Khardha pun hanya bisa menganggukkan kepalanya dengan lemah dan berusaha tersenyum manis kepada suaminya, mengisyaratkan bahwa dia baik-baik saja.
" Bro tolong buatin resep obat anti muntah ya." Pintanya kepada Dokter Wahyu yang sejak tadi memperhatikannya.
" Nich sudah gue buatin dari tadi,seperti nya Khardha juga mengalami anemia, coba bawa kesini gue periksa dulu." Mengambil tensimeter digital nya.
Dokter Hasan pun mendorong kursi roda istrinya mendekati Dokter Wahyu tanpa membantah lagi.

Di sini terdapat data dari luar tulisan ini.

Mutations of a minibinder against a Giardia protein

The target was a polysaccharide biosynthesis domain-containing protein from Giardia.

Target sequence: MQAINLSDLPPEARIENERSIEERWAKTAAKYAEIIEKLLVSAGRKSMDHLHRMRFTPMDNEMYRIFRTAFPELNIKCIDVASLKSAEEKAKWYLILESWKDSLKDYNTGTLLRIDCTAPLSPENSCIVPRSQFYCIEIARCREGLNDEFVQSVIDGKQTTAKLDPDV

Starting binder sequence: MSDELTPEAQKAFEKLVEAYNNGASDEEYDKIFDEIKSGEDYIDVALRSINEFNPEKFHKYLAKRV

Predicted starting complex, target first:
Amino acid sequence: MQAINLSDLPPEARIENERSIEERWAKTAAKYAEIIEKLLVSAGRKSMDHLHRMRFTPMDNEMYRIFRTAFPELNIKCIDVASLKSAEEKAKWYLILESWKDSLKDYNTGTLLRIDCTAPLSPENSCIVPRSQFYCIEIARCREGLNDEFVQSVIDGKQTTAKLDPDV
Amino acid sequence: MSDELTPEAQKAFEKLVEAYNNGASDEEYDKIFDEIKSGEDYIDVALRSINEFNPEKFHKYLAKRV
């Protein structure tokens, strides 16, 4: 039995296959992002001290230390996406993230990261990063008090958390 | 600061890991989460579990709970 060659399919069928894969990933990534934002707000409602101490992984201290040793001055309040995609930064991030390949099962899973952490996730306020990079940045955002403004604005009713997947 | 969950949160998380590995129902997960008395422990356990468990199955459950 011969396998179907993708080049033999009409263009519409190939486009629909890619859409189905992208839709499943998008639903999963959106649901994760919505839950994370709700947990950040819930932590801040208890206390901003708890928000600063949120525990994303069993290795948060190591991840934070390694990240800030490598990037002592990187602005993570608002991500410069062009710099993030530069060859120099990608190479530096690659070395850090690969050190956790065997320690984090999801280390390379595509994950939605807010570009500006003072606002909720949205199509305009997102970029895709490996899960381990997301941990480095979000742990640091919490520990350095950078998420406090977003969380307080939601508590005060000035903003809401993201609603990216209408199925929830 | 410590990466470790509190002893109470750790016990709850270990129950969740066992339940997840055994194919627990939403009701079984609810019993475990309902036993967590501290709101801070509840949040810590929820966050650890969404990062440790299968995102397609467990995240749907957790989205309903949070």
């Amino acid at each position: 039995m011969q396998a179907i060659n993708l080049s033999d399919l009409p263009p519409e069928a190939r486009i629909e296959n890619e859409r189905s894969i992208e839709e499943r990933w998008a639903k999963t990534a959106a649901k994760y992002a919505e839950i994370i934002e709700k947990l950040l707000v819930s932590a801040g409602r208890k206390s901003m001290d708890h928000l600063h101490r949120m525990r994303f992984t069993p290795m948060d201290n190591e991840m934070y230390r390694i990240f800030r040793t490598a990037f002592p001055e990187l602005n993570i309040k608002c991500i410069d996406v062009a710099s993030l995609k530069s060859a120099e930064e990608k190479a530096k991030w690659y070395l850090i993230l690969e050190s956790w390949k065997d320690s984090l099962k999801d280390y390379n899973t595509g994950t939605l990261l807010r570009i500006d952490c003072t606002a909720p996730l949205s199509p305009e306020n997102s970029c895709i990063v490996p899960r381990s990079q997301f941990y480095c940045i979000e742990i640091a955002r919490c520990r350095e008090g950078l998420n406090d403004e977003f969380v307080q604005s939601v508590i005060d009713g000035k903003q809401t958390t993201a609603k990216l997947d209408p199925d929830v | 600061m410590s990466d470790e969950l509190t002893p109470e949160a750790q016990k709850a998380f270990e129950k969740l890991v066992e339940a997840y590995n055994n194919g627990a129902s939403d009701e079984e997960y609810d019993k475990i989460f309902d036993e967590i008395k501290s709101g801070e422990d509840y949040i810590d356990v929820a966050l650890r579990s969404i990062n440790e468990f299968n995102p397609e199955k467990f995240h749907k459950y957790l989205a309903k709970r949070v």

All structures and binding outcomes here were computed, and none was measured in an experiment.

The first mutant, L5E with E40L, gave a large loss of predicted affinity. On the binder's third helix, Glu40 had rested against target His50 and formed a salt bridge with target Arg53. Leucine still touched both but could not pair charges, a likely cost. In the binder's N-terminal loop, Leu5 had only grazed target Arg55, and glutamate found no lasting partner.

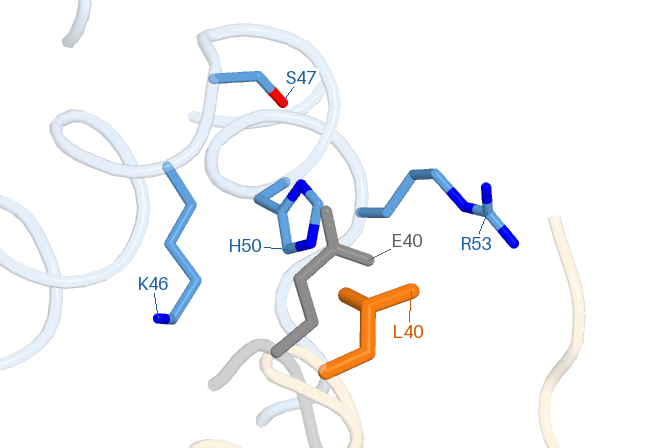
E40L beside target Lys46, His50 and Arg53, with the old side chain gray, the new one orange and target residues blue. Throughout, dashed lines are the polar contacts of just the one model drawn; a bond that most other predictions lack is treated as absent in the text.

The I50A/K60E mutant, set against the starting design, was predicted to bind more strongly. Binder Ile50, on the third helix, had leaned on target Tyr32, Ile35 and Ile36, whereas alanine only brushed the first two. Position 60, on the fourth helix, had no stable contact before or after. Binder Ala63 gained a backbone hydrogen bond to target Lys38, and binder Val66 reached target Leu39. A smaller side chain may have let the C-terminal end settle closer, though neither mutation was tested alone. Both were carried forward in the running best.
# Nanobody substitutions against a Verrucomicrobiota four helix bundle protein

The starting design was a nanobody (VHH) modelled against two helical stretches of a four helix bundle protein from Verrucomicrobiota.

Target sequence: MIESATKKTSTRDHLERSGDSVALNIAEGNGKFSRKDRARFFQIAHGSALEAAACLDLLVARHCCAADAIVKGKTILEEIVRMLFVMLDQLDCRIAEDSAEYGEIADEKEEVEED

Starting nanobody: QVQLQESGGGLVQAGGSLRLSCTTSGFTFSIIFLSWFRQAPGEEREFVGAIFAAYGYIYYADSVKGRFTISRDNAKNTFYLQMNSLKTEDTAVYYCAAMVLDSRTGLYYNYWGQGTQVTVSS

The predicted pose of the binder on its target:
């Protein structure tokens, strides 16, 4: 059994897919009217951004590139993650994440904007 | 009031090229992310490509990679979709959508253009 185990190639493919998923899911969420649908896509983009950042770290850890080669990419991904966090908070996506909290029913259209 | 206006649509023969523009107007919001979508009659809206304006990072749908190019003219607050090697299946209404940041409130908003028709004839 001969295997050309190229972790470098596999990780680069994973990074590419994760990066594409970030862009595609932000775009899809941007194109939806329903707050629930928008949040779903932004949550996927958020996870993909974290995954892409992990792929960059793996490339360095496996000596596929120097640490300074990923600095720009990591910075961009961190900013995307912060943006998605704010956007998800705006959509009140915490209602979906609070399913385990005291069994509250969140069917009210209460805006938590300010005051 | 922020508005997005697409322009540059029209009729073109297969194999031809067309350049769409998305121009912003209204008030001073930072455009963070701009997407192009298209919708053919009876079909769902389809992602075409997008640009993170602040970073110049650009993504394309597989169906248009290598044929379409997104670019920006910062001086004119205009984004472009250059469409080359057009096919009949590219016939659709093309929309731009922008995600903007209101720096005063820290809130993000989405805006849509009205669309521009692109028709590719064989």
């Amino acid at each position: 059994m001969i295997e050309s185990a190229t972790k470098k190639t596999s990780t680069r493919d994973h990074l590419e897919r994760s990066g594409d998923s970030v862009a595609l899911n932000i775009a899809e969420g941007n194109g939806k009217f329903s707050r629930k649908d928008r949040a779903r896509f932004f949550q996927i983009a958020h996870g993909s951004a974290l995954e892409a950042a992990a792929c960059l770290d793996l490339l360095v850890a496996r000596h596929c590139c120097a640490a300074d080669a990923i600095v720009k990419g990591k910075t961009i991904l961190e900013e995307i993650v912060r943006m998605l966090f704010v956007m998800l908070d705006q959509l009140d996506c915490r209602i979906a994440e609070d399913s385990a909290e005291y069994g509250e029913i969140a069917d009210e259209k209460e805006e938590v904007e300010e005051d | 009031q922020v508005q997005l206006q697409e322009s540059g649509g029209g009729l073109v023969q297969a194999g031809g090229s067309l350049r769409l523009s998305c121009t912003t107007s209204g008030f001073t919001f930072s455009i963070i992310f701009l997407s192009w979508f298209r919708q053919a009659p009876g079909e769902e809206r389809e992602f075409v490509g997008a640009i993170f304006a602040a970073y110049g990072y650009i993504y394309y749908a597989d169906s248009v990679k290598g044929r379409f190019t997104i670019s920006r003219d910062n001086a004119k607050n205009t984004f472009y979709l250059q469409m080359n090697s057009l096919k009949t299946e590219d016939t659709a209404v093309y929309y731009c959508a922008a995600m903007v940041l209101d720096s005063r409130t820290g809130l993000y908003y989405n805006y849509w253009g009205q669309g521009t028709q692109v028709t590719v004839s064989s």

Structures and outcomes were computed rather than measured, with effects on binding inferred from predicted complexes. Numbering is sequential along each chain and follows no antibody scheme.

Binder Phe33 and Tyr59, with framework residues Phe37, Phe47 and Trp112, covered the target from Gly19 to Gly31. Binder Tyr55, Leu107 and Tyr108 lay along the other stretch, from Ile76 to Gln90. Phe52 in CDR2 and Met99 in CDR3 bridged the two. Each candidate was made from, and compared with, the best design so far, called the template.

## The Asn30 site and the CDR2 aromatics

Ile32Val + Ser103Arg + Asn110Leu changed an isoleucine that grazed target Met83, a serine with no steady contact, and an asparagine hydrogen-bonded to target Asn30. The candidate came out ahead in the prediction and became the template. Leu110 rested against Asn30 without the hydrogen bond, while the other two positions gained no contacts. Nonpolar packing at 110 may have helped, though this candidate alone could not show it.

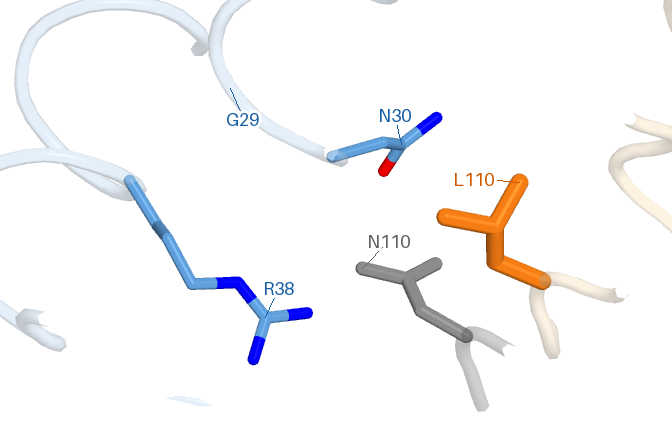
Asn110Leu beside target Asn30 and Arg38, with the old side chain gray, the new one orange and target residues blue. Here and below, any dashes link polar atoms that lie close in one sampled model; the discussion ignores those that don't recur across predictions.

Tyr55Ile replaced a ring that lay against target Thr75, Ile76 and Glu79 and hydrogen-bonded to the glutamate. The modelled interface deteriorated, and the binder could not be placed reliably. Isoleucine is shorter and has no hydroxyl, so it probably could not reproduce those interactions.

" Sebaiknya istri lo harus menjaga pola makannya,tekanan darahnya sangat rendah,apakah dia juga mempunyai riwayat diabetes ?" Dokter Wahyu bertanya dengan kening berkerut.
" Iya bro mungkin keturunan dari mertua gue,sebab golongan darah mereka sama."Menggenggam erat tangan istrinya yang tampak terkejut mengetahui penyakit yang diderita nya.
Khardha tidak pernah tahu sebelum nya bahwa penyakit diabetes ayah nya akan menurun kepada dirinya. Dia pun tampak syok & meneteskan air mata nya.
" Jangan menangis sayang,aku akan selalu menjagamu & menemanimu dalam keadaan apapun." Dokter Hasan menghapus air mata istrinya dengan ibu jarinya & membawa nya kedalam pelukannya.
" Kenapa kamu tidak memberi tau aku sebelum nya sayang, kenapa aku baru tau sekarang?" Khardha menangis sesenggukan di dada suaminya.
" Maafkan aku sayang, aku sengaja tidak memberi tahu kamu ,agar kamu tidak merasa syok seperti ini, aku hanya ingin kamu selalu merasa sehat dan bahagia bersama ku tanpa mengkhawatirkan apa pun itu."Dokter Hasan semakin mengeratkan pelukan nya.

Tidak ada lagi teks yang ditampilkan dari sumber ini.